CUT AND REPLACE THIS PARAGRAPH There is something profoundly unifying about generosity. There is a family in my Citygroup that is uniquely devoted to caring for the poor, specifically a materially impoverished family that is not part of Citylight Church. They’ve been caring for the family for years, somewhat alone. But lately, other members of our Citygroup have begun to generously support this family in our group as they provide for some of the needs of this impoverished family. This past week the mom of the family in our group shared just how much the generosity has made her feel unified with the group and not alone in the ministry that the Lord has called her to. That’s the power of generosity to unite God’s people. When we are all freely and frequently giving away our money to the advance of the gospel through our church, it leads us all to have the sense that we are truly rebuilding together after hardship. Jesus himself said that our hearts are where our money is. When we are all generously and sacrificially giving our money to the advance of the gospel in and through the church, then our hearts are united to the church.
CONCLUSION
Rebuilding requires overcoming internal conflict. Thankfully, unity with one another is not a status we need to earn, it’s a privilege that we get to enjoy. When our own sins cried out for justice and judgment, our God did not prosecute us for our guilt. Rather, he took on flesh and dwelt among us in Jesus Christ. He was tempted in every way that we are yet without sin. And then on the cross he was willingly prosecuted for our sins. He took the just penalty for every sin and act of injustice that we’ve ever committed. He generously gave his body to be broken and his blood to be shed so that all who receive and rest in him will be free from eternal prosecution by grace alone. And through his death and resurrection, the Lord Jesus Christ has broken down the dividing wall that separates us, making us one united people by grace. In Christ, every conflict is overcome. Every wrong has been paid for. And by grace we walk in the privilege of eagerly maintaining the spirit of unity in the bond of peace. Unity is a gift we receive, enjoy, and eagerly maintain by speaking the truth in love, responding to truth with humility, and walking in generosity, all by grace alone.

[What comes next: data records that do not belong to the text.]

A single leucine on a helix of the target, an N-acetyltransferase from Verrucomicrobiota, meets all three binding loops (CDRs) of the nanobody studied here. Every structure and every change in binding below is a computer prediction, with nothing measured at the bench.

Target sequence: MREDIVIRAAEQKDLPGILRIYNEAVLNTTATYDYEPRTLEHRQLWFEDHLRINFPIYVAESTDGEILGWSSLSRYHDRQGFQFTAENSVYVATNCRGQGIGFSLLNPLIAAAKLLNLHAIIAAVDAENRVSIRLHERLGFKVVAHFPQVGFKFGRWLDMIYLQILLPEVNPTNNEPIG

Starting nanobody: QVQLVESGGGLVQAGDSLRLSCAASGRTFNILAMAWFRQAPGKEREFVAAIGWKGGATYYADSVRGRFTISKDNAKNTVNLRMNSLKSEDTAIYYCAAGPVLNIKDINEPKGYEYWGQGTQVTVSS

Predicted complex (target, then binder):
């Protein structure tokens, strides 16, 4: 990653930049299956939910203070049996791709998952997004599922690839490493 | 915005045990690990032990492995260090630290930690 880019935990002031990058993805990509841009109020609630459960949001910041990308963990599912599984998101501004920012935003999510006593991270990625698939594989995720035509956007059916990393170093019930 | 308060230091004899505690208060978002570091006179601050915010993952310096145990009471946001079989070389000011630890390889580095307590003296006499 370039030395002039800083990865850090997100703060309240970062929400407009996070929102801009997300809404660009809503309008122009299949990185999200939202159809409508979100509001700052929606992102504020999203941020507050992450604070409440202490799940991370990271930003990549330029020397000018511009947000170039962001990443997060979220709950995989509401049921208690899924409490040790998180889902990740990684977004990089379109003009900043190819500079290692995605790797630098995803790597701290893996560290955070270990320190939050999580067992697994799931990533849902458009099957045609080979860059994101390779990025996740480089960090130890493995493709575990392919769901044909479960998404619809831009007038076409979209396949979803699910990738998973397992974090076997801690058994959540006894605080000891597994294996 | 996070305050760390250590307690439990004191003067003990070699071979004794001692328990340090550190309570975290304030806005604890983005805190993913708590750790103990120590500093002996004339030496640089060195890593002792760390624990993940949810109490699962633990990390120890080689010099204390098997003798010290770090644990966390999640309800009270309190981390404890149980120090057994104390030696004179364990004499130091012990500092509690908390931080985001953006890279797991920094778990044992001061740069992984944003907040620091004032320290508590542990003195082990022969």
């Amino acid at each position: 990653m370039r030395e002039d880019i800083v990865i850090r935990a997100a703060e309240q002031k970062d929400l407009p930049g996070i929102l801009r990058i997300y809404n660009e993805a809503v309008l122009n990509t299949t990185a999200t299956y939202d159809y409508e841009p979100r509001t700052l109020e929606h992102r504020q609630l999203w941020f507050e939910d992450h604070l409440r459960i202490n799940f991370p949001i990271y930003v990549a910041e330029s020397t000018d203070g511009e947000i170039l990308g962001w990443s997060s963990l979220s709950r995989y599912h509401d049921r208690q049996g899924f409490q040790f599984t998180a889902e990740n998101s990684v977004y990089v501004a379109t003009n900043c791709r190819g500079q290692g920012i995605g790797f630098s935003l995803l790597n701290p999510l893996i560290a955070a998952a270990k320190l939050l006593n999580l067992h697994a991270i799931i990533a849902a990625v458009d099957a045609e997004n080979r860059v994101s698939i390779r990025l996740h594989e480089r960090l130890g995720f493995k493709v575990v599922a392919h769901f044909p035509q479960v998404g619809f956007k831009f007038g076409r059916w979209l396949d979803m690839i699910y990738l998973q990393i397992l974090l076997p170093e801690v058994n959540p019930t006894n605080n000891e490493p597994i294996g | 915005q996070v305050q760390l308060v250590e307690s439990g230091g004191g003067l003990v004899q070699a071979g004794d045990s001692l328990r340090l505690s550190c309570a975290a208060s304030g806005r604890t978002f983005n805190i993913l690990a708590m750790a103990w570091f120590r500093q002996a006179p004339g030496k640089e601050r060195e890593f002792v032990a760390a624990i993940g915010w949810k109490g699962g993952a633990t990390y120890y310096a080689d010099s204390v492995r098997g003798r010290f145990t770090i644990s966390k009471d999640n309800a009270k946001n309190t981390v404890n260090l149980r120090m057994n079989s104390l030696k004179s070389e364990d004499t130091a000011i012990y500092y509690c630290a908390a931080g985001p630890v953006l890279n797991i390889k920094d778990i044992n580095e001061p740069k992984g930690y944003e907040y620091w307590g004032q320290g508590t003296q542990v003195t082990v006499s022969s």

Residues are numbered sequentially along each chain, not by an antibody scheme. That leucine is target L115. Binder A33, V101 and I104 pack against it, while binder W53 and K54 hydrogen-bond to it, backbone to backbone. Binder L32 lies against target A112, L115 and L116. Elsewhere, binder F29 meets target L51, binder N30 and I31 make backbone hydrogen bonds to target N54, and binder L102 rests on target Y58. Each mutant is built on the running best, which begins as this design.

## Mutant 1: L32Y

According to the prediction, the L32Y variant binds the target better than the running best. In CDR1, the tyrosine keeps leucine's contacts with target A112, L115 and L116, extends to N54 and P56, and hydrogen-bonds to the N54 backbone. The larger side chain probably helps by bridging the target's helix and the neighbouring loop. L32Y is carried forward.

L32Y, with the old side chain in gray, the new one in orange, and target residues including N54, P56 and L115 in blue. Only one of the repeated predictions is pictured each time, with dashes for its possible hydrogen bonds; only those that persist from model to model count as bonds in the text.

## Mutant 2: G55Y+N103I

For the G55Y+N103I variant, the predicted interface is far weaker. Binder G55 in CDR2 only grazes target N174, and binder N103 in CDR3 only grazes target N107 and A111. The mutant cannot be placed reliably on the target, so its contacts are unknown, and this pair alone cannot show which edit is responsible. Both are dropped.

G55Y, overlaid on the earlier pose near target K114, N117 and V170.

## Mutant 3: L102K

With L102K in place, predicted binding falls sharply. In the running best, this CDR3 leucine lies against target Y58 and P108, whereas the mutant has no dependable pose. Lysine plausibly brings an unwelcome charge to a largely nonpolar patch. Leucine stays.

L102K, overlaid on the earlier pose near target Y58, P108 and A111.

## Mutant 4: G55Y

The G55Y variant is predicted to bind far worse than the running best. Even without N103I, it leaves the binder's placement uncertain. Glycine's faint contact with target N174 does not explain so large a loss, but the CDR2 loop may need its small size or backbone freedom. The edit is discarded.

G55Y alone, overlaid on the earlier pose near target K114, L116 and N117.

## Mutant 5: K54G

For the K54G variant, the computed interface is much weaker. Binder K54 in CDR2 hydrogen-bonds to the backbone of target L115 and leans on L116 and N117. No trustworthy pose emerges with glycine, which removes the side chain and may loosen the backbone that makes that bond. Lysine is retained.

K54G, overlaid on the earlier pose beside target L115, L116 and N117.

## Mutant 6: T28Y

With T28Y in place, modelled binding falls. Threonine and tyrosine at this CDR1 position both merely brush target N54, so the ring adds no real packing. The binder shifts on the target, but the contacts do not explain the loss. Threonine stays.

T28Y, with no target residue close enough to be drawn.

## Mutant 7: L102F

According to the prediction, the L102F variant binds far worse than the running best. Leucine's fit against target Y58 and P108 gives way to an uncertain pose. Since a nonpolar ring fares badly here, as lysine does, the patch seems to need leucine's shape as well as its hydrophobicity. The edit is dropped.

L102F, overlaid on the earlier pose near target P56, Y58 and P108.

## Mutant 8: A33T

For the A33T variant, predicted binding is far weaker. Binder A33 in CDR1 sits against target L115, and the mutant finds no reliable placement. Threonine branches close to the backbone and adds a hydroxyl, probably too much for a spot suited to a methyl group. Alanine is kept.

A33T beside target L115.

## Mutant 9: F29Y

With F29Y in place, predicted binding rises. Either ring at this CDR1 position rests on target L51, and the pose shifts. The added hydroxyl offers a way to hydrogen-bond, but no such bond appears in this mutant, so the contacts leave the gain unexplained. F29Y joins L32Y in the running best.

I suppose you may want to know how Miracle ends. The U.S. Olympic hockey team, made up of amateurs who were previously enemies and rivals, overcame their internal conflict by prizing their mission more than their differences. That mission: defeating the powerhouse Soviet Olympic Hockey Team. And as a united team they did just that. Bleacher Report has called their gold medal the greatest Cinderella Story in sports history. Extraordinary things happen when we overcome internal conflicts. Motivated by the gospel of grace and the fear of the Lord, let’s speak the truth in love, lay down our sins, and lay down our freedoms to overcome every internal conflict and rebuild together.